What you will do | Filter the records below and copy every line containing the word "kept".

___ Stored data ___

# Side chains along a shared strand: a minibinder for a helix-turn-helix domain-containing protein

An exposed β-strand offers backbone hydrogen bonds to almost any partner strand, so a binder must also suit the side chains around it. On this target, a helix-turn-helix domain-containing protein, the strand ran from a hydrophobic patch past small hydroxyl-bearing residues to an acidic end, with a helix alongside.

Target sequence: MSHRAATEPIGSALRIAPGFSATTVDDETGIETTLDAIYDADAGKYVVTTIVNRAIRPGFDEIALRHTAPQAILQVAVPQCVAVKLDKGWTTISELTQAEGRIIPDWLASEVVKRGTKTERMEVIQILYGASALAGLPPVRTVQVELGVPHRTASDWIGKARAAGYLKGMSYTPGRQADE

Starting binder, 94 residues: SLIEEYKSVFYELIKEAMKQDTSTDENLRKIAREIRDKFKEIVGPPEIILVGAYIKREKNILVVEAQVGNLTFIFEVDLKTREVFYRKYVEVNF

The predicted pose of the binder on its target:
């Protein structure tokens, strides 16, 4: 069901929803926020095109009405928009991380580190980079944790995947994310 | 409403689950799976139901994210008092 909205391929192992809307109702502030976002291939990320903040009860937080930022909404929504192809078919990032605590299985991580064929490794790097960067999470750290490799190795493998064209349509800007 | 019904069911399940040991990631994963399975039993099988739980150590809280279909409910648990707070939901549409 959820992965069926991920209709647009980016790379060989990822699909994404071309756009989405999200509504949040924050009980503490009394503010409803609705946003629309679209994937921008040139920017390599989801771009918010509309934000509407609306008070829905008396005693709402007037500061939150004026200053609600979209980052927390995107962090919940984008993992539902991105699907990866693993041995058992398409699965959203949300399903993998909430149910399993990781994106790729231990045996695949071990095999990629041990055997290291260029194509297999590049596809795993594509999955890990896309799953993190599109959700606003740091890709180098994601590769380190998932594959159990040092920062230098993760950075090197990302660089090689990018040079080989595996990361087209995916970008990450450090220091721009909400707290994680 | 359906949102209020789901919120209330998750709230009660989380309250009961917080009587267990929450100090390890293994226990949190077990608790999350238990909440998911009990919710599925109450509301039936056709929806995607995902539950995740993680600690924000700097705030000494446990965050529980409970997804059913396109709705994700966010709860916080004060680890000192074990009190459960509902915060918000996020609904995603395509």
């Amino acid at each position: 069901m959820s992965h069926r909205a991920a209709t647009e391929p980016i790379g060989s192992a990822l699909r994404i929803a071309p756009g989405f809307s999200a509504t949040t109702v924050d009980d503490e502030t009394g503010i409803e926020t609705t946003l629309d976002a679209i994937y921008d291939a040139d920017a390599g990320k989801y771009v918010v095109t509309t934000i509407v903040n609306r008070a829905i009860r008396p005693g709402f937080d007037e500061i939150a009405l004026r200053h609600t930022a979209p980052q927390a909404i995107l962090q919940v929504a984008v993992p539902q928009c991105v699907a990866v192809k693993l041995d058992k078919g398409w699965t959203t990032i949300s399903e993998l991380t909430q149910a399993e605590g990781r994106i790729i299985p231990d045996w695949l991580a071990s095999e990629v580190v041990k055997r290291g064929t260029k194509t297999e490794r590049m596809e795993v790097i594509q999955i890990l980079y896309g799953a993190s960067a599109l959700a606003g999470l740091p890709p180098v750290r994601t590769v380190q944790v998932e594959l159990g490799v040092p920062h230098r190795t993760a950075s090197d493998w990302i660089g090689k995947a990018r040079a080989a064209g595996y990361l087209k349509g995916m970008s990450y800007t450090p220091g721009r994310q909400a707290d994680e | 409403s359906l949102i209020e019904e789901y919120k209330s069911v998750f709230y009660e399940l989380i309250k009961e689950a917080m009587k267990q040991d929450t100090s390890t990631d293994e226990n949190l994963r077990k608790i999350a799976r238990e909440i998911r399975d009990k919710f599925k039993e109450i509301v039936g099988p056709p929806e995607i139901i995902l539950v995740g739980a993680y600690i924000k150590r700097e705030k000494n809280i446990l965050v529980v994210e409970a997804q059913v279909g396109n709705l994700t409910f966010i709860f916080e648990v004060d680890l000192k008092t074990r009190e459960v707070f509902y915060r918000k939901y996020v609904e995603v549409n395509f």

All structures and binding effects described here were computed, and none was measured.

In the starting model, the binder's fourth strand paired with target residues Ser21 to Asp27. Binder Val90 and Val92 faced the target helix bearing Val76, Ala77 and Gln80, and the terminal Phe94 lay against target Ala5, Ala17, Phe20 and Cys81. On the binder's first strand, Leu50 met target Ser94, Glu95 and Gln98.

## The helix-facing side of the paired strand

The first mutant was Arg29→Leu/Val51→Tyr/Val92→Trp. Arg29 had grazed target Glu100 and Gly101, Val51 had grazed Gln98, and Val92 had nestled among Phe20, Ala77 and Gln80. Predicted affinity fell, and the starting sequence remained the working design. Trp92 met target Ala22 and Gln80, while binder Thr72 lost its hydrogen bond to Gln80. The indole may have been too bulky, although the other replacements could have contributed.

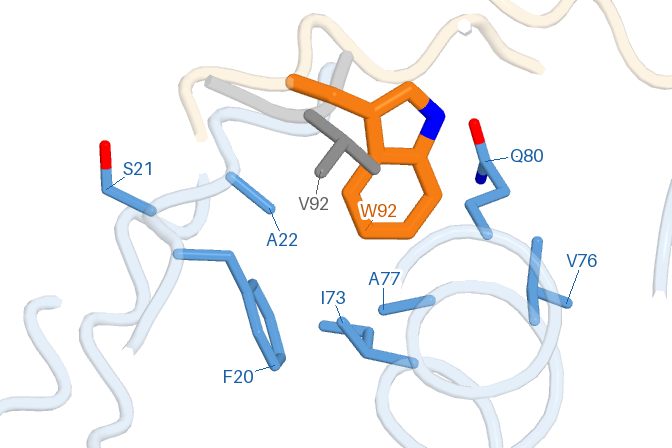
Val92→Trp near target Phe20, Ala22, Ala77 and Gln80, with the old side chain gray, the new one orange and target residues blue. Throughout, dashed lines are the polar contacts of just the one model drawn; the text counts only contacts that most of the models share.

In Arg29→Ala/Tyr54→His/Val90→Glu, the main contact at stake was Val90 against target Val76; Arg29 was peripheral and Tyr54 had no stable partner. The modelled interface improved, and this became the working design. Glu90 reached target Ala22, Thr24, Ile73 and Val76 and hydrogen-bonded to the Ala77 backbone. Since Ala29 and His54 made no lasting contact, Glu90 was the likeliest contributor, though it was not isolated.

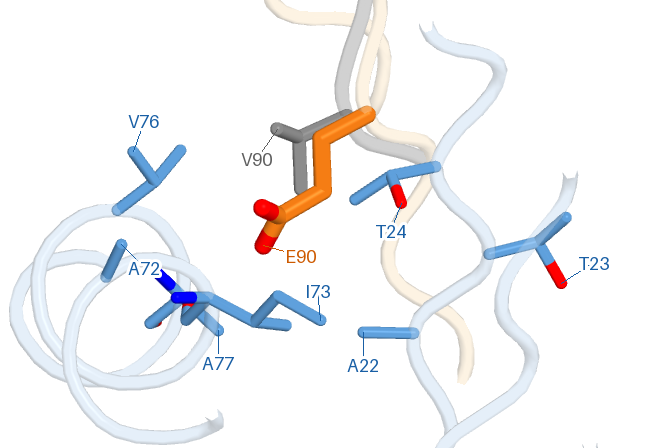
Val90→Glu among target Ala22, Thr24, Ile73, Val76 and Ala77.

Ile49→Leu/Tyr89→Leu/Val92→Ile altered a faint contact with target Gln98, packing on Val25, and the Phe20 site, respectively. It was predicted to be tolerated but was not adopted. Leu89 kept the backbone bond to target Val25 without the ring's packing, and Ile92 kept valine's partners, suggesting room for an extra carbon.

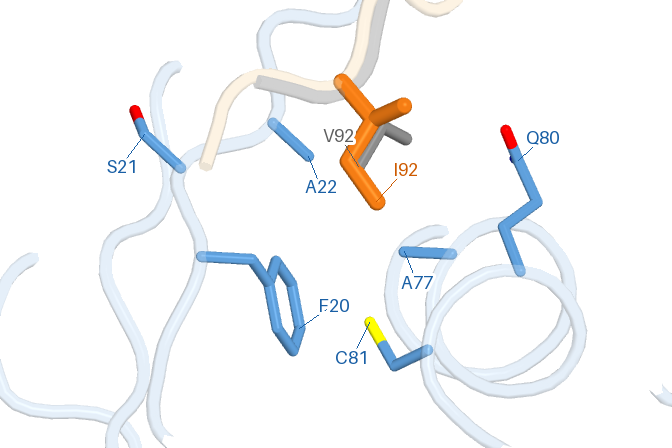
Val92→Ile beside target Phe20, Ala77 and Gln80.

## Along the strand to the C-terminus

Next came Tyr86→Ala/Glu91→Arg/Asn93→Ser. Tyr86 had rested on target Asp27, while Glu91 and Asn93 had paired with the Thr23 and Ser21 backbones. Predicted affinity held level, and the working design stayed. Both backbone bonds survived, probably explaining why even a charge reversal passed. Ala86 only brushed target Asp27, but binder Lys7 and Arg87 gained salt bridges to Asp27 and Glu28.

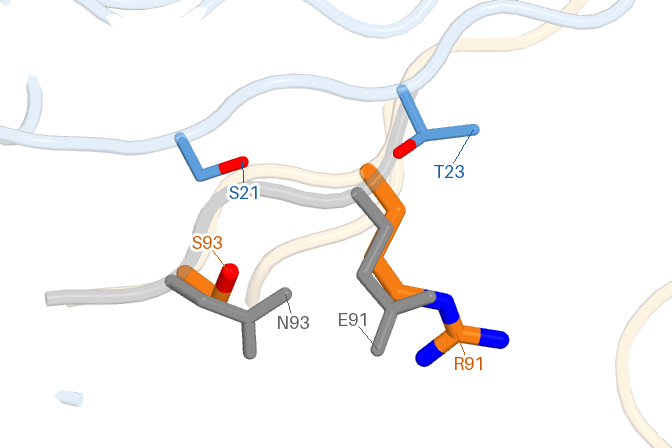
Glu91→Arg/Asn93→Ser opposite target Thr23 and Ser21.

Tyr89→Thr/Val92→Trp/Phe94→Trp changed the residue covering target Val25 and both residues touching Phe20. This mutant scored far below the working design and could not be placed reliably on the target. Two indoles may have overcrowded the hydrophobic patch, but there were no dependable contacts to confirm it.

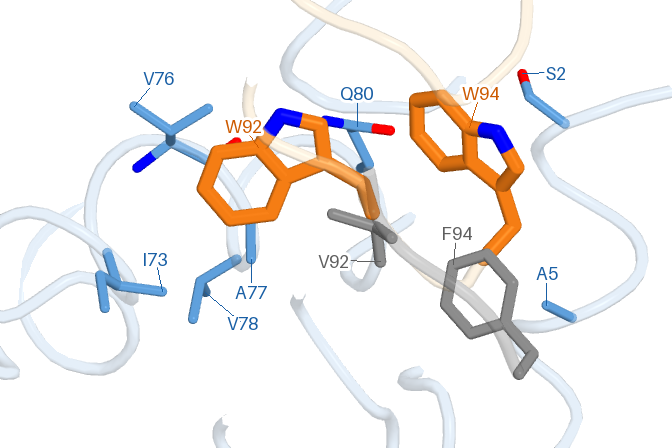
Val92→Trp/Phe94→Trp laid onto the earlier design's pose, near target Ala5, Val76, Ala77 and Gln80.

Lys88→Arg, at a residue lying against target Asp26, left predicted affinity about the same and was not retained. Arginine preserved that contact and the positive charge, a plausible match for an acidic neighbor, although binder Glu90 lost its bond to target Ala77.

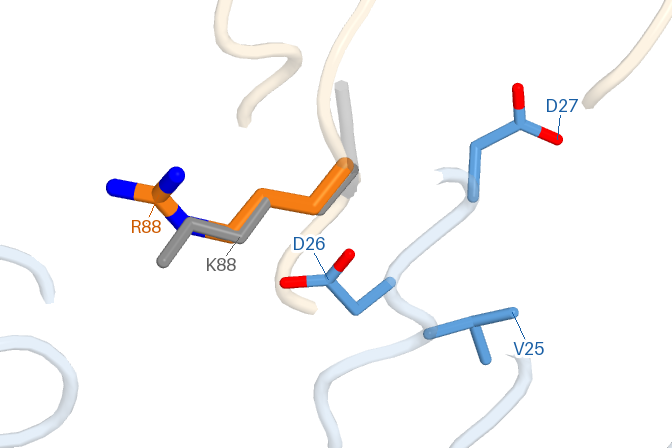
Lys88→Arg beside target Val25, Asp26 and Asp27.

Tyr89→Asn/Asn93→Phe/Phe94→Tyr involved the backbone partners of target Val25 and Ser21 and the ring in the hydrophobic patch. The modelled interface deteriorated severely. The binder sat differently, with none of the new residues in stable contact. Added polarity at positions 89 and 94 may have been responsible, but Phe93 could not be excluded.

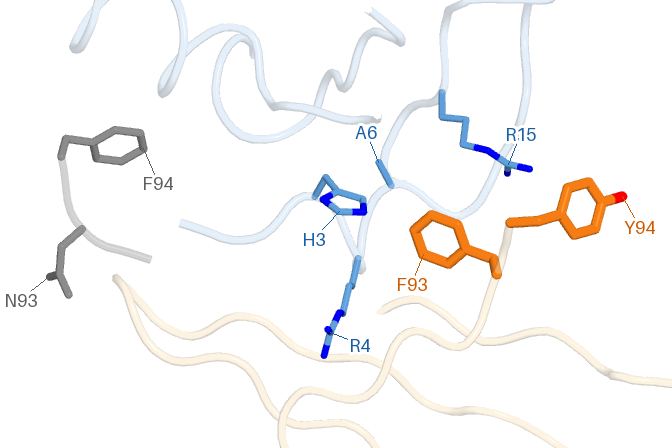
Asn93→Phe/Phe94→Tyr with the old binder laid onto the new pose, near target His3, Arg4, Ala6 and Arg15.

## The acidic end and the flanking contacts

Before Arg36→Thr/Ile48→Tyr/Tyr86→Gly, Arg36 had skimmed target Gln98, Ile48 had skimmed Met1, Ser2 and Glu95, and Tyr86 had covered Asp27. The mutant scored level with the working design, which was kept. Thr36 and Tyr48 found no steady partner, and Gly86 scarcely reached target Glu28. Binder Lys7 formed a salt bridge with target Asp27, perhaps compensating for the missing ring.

___

Result below |
Ile49→Leu/Tyr89→Leu/Val92→Ile altered a faint contact with target Gln98, packing on Val25, and the Phe20 site, respectively. It was predicted to be tolerated but was not adopted. Leu89 kept the backbone bond to target Val25 without the ring's packing, and Ile92 kept valine's partners, suggesting room for an extra carbon.
Before Arg36→Thr/Ile48→Tyr/Tyr86→Gly, Arg36 had skimmed target Gln98, Ile48 had skimmed Met1, Ser2 and Glu95, and Tyr86 had covered Asp27. The mutant scored level with the working design, which was kept. Thr36 and Tyr48 found no steady partner, and Gly86 scarcely reached target Glu28. Binder Lys7 formed a salt bridge with target Asp27, perhaps compensating for the missing ring.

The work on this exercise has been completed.